• Problem:
Below are the records; give the number of lines in them that include the word "Heavy", and nothing more.

• Data for this exercise:
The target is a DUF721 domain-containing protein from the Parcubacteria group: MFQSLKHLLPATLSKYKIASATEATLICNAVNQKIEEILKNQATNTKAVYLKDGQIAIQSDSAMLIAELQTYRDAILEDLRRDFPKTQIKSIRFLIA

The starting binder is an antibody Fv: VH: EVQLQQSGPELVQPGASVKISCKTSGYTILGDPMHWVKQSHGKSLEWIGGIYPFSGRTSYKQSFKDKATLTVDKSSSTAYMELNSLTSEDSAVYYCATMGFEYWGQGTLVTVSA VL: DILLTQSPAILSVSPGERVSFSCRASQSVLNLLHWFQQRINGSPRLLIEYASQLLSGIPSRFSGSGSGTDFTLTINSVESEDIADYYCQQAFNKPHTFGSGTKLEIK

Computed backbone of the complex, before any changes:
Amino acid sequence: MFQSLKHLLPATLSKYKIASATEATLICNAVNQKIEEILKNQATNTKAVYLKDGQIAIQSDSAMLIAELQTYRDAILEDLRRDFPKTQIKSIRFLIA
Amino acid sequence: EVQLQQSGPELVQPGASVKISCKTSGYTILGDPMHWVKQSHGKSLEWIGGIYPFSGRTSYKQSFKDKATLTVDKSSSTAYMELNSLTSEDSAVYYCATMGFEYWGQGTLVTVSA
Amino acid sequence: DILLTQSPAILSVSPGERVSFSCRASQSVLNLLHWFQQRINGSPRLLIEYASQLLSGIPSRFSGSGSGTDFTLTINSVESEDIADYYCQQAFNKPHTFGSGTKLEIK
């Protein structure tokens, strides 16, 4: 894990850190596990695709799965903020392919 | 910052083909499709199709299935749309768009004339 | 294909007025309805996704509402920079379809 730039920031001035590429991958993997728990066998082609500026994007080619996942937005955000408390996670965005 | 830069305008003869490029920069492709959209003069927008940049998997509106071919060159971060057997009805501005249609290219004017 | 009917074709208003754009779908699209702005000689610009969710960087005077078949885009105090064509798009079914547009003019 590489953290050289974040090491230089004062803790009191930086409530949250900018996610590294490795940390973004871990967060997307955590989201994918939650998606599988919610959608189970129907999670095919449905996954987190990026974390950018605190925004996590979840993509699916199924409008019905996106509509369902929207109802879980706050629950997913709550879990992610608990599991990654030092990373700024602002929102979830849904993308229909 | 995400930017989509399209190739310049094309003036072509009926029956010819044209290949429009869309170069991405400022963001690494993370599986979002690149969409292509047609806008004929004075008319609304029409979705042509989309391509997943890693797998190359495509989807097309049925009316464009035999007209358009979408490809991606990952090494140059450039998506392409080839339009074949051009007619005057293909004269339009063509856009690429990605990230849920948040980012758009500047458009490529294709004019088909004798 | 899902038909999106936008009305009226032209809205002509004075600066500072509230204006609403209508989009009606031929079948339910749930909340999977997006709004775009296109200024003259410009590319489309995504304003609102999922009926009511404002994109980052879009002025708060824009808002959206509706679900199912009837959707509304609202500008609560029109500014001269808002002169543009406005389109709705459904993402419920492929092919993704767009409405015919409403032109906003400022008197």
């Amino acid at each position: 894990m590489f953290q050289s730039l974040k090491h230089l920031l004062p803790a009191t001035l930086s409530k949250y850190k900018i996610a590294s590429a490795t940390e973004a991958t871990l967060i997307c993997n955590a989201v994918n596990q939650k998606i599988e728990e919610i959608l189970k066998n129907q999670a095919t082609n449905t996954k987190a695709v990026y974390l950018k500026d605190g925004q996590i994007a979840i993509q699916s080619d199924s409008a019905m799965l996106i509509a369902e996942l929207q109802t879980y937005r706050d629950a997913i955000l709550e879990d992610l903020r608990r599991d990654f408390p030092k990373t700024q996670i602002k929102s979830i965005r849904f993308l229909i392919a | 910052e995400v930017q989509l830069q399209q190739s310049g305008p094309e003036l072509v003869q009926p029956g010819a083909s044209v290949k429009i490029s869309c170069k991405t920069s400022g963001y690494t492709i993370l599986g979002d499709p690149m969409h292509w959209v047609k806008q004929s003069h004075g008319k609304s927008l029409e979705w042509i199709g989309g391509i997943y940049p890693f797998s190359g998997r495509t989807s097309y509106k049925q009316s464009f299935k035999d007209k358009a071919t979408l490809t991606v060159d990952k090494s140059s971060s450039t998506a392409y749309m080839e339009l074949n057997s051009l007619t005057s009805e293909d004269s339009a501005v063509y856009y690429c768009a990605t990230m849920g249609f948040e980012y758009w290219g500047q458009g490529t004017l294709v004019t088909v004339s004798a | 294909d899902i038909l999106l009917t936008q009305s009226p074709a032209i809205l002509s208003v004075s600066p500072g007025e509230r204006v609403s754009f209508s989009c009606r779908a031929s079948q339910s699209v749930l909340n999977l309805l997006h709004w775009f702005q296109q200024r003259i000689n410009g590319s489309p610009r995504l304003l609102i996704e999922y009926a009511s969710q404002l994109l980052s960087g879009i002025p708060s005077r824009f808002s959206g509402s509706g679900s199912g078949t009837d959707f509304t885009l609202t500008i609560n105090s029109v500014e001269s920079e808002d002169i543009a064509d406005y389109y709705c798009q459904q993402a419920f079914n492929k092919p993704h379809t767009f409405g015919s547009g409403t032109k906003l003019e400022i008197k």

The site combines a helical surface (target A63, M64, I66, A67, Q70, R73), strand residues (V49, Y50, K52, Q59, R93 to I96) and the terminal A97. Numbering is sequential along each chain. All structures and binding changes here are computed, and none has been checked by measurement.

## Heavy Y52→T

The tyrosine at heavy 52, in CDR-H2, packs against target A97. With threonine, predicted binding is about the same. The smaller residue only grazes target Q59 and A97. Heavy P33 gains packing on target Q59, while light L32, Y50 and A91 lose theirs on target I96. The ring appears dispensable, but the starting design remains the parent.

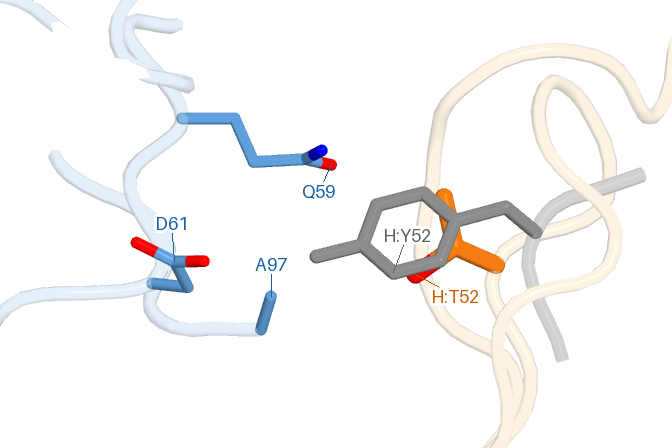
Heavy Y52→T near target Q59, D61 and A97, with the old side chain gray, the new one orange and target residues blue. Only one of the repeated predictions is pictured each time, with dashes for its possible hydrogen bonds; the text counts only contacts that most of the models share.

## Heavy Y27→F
...
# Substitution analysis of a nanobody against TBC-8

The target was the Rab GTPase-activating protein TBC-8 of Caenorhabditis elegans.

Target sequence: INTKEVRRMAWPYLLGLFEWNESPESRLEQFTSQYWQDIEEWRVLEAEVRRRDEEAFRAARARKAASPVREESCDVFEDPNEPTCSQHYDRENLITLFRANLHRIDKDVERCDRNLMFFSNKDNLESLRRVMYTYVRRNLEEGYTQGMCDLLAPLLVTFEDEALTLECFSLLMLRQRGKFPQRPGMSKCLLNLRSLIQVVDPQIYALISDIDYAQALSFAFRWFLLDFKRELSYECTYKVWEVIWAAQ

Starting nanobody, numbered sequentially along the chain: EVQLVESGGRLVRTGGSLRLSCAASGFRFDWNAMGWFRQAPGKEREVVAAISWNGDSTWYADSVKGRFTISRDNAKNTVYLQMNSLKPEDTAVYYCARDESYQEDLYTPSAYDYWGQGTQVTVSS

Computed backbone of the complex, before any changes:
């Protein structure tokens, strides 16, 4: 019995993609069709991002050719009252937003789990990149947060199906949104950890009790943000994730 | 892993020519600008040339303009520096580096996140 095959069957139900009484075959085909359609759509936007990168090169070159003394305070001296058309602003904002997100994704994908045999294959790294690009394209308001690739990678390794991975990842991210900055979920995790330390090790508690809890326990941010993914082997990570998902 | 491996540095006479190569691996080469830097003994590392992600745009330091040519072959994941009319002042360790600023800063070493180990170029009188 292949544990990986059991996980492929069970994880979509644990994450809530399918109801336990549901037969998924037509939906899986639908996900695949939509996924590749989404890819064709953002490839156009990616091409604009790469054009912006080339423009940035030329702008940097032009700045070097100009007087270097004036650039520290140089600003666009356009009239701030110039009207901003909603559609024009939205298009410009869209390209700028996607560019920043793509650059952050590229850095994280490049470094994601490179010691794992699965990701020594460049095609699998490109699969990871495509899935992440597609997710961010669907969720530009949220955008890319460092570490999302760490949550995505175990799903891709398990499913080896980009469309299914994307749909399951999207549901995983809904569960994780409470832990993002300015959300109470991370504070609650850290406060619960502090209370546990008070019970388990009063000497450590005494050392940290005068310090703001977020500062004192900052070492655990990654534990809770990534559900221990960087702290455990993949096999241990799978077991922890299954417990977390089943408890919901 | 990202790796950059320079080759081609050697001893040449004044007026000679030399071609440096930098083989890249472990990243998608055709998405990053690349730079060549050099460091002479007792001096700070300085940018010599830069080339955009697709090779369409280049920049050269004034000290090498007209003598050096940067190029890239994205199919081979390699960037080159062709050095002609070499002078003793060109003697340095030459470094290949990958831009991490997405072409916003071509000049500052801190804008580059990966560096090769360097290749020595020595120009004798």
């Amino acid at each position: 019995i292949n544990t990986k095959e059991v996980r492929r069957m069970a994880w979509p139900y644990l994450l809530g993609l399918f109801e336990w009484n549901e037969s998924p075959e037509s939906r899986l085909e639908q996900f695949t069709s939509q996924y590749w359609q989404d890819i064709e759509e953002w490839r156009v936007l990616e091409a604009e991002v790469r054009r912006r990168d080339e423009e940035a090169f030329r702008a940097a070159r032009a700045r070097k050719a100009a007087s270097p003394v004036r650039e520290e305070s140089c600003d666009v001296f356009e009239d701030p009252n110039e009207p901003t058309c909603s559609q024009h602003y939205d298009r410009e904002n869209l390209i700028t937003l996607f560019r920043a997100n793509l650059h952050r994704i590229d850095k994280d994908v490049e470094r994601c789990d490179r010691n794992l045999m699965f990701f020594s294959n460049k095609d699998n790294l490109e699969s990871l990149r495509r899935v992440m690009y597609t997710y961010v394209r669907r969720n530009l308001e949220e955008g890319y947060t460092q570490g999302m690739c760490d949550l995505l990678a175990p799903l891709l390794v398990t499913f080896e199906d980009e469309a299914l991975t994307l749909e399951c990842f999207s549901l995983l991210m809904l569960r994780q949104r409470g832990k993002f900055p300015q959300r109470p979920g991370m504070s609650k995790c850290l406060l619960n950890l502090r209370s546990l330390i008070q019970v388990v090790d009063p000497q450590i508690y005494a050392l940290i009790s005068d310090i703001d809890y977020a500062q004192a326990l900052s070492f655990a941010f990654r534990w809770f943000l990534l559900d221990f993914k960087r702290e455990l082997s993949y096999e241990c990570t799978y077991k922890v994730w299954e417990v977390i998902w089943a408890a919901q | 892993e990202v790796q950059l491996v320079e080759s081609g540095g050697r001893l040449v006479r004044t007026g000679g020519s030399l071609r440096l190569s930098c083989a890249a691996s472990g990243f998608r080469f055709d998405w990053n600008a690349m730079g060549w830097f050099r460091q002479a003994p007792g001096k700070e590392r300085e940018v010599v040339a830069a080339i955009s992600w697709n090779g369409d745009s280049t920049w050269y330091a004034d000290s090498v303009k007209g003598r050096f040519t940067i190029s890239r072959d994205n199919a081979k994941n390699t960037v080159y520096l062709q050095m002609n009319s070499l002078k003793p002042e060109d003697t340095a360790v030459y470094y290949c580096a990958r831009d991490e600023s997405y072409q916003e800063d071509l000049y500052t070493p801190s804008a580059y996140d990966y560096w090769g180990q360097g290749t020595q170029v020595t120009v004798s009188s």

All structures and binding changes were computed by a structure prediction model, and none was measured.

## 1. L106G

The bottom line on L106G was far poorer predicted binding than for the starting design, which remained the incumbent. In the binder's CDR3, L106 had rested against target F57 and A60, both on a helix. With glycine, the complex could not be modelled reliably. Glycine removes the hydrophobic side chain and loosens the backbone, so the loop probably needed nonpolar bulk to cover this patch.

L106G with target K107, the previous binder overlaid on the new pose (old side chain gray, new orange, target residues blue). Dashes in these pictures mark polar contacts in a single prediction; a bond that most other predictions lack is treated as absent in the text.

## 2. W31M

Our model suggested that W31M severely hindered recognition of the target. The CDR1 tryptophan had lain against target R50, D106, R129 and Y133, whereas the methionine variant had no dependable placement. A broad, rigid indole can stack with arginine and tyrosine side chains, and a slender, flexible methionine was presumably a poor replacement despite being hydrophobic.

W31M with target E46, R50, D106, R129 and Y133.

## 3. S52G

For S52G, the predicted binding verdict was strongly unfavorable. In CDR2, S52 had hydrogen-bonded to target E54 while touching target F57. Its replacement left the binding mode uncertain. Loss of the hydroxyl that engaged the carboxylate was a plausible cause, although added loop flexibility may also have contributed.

• Your solution:
4